§ ASSIGNMENT:
In the material below, the lines between the one holding "A: This set" and the one holding "Q: Binder K31", inclusive, are to be set down word for word. Pictures stay out.

§ SUPPLIED MATERIAL:
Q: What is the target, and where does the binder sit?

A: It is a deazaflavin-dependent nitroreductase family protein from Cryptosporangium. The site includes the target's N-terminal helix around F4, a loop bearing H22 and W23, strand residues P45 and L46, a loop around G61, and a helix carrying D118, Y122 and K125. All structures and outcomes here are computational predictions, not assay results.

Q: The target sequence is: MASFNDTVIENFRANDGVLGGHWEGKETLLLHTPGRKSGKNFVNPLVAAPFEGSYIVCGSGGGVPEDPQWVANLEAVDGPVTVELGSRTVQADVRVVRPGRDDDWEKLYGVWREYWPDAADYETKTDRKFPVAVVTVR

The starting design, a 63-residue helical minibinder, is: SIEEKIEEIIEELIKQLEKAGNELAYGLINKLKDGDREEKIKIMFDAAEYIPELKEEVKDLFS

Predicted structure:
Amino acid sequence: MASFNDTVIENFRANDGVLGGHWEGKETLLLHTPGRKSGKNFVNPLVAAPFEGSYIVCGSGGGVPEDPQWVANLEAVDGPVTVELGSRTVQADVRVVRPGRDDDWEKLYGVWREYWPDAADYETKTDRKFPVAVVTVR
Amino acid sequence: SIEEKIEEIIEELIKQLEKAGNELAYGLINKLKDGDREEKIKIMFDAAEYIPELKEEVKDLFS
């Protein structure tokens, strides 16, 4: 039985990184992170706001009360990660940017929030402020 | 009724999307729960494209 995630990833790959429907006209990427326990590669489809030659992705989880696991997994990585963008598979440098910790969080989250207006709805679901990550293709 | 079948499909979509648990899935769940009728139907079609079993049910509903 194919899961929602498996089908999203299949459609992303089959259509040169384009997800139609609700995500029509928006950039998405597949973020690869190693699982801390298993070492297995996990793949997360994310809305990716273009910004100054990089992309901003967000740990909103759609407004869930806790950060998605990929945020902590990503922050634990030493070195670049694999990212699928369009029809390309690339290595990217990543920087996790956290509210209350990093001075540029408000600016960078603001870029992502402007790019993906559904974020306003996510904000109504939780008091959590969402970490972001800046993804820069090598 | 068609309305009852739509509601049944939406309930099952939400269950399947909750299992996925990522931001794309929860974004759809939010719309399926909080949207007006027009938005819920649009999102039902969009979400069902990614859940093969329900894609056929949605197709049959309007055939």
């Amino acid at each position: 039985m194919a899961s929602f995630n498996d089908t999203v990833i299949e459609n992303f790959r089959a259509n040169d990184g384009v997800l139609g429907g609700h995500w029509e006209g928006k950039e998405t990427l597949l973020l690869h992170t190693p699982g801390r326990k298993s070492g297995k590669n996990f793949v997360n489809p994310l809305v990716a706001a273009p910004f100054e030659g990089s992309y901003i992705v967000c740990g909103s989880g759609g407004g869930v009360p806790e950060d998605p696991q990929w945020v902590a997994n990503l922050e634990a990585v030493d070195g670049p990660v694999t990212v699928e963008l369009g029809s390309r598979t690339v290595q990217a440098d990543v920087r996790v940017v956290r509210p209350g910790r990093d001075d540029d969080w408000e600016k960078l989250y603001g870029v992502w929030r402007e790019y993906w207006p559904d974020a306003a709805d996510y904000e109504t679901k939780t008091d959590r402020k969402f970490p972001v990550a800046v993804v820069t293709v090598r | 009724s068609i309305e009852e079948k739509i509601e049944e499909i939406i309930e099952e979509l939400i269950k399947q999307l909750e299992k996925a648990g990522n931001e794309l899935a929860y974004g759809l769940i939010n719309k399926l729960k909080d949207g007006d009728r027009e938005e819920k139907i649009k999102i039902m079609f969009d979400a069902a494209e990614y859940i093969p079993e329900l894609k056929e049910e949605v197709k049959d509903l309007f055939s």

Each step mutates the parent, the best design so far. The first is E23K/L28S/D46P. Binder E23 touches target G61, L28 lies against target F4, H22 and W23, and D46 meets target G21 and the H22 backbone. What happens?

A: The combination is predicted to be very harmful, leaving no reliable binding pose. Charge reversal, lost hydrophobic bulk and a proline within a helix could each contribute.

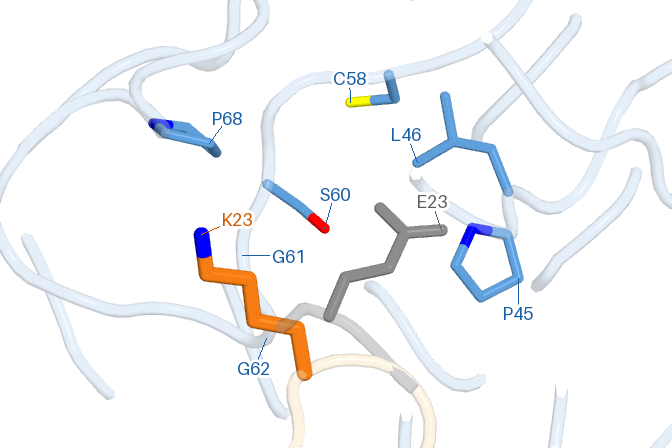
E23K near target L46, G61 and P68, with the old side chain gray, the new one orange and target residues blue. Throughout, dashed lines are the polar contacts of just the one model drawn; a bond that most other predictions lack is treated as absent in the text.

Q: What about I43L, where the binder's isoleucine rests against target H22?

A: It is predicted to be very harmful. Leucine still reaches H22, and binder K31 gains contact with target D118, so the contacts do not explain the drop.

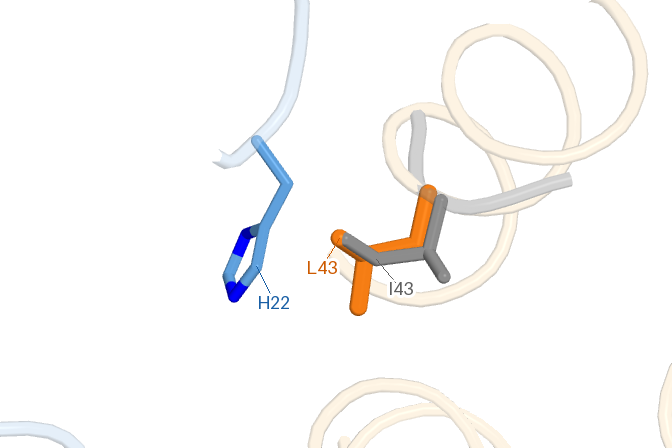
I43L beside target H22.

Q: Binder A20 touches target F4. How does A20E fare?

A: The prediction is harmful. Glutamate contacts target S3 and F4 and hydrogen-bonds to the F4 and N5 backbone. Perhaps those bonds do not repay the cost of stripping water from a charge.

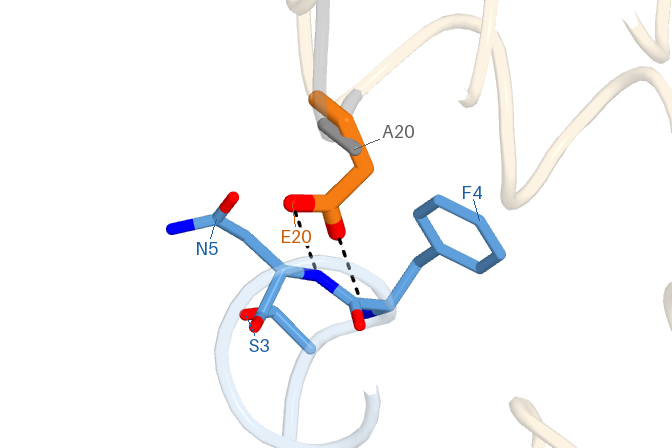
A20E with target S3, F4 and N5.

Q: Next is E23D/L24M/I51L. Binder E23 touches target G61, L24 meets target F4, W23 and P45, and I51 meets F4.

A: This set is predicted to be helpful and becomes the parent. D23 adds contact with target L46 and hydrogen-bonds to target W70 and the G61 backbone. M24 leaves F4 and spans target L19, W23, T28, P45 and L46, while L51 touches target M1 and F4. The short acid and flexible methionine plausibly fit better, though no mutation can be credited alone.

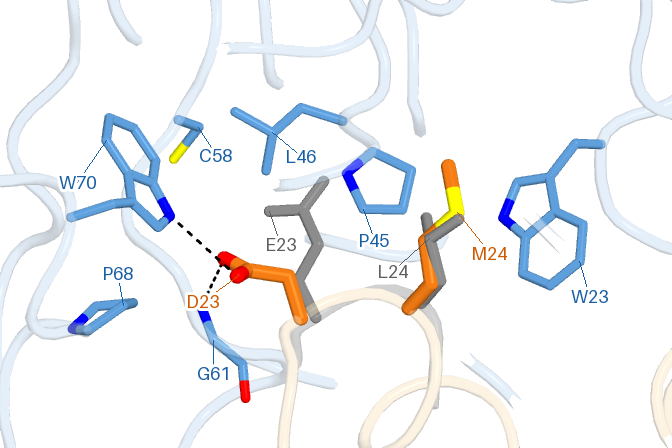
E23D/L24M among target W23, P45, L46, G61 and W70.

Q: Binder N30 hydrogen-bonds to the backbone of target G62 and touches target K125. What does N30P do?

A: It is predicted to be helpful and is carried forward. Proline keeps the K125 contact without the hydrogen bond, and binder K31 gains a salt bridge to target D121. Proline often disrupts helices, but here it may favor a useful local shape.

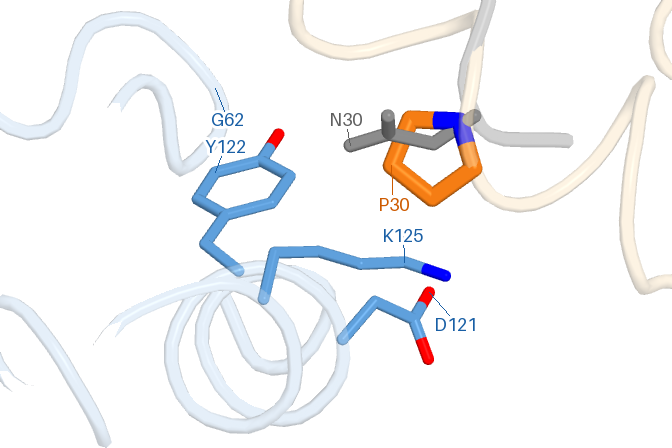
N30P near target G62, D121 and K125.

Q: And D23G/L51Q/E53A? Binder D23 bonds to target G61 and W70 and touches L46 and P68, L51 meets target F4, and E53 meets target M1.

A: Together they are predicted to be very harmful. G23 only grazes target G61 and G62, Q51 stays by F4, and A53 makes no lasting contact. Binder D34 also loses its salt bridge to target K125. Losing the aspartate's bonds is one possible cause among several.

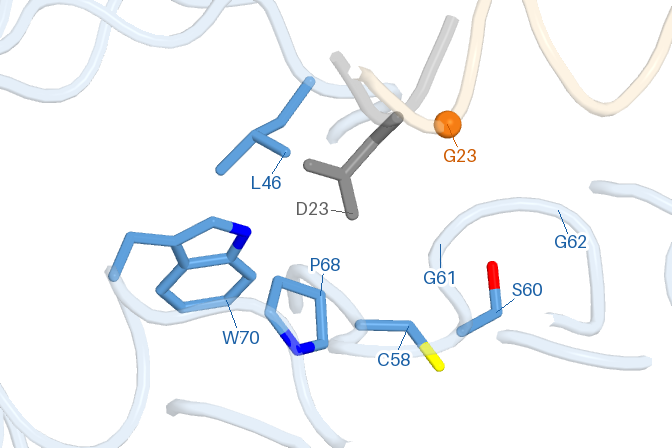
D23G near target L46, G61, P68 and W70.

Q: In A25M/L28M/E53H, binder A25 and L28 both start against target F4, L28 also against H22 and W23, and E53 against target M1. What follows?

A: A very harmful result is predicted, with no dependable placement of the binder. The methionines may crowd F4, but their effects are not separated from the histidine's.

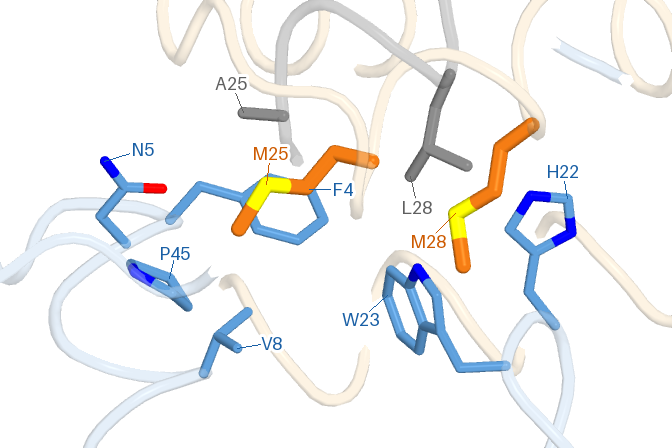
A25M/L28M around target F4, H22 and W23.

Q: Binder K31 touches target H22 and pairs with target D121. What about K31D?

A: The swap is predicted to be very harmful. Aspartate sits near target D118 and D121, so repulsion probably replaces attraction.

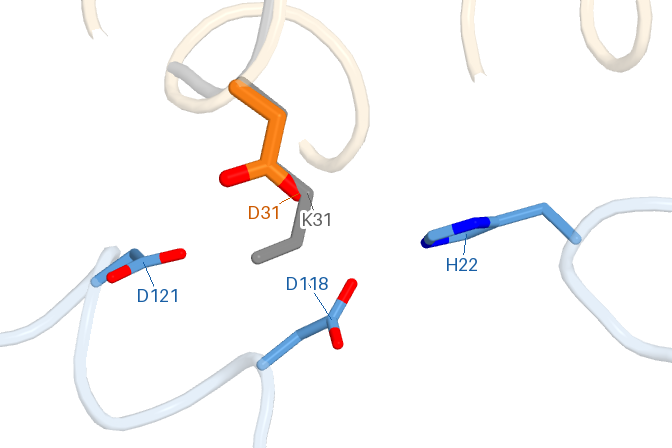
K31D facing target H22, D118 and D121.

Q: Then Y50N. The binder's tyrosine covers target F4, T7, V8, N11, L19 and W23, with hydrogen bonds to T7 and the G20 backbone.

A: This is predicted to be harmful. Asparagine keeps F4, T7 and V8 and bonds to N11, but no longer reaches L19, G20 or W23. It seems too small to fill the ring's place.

§ EXERCISE RESPONSE:
A: This set is predicted to be helpful and becomes the parent. D23 adds contact with target L46 and hydrogen-bonds to target W70 and the G61 backbone. M24 leaves F4 and spans target L19, W23, T28, P45 and L46, while L51 touches target M1 and F4. The short acid and flexible methionine plausibly fit better, though no mutation can be credited alone.

E23D/L24M among target W23, P45, L46, G61 and W70.

Q: Binder N30 hydrogen-bonds to the backbone of target G62 and touches target K125. What does N30P do?

A: It is predicted to be helpful and is carried forward. Proline keeps the K125 contact without the hydrogen bond, and binder K31 gains a salt bridge to target D121. Proline often disrupts helices, but here it may favor a useful local shape.

N30P near target G62, D121 and K125.

Q: And D23G/L51Q/E53A? Binder D23 bonds to target G61 and W70 and touches L46 and P68, L51 meets target F4, and E53 meets target M1.

A: Together they are predicted to be very harmful. G23 only grazes target G61 and G62, Q51 stays by F4, and A53 makes no lasting contact. Binder D34 also loses its salt bridge to target K125. Losing the aspartate's bonds is one possible cause among several.

D23G near target L46, G61, P68 and W70.

Q: In A25M/L28M/E53H, binder A25 and L28 both start against target F4, L28 also against H22 and W23, and E53 against target M1. What follows?

A: A very harmful result is predicted, with no dependable placement of the binder. The methionines may crowd F4, but their effects are not separated from the histidine's.

A25M/L28M around target F4, H22 and W23.

Q: Binder K31 touches target H22 and pairs with target D121. What about K31D?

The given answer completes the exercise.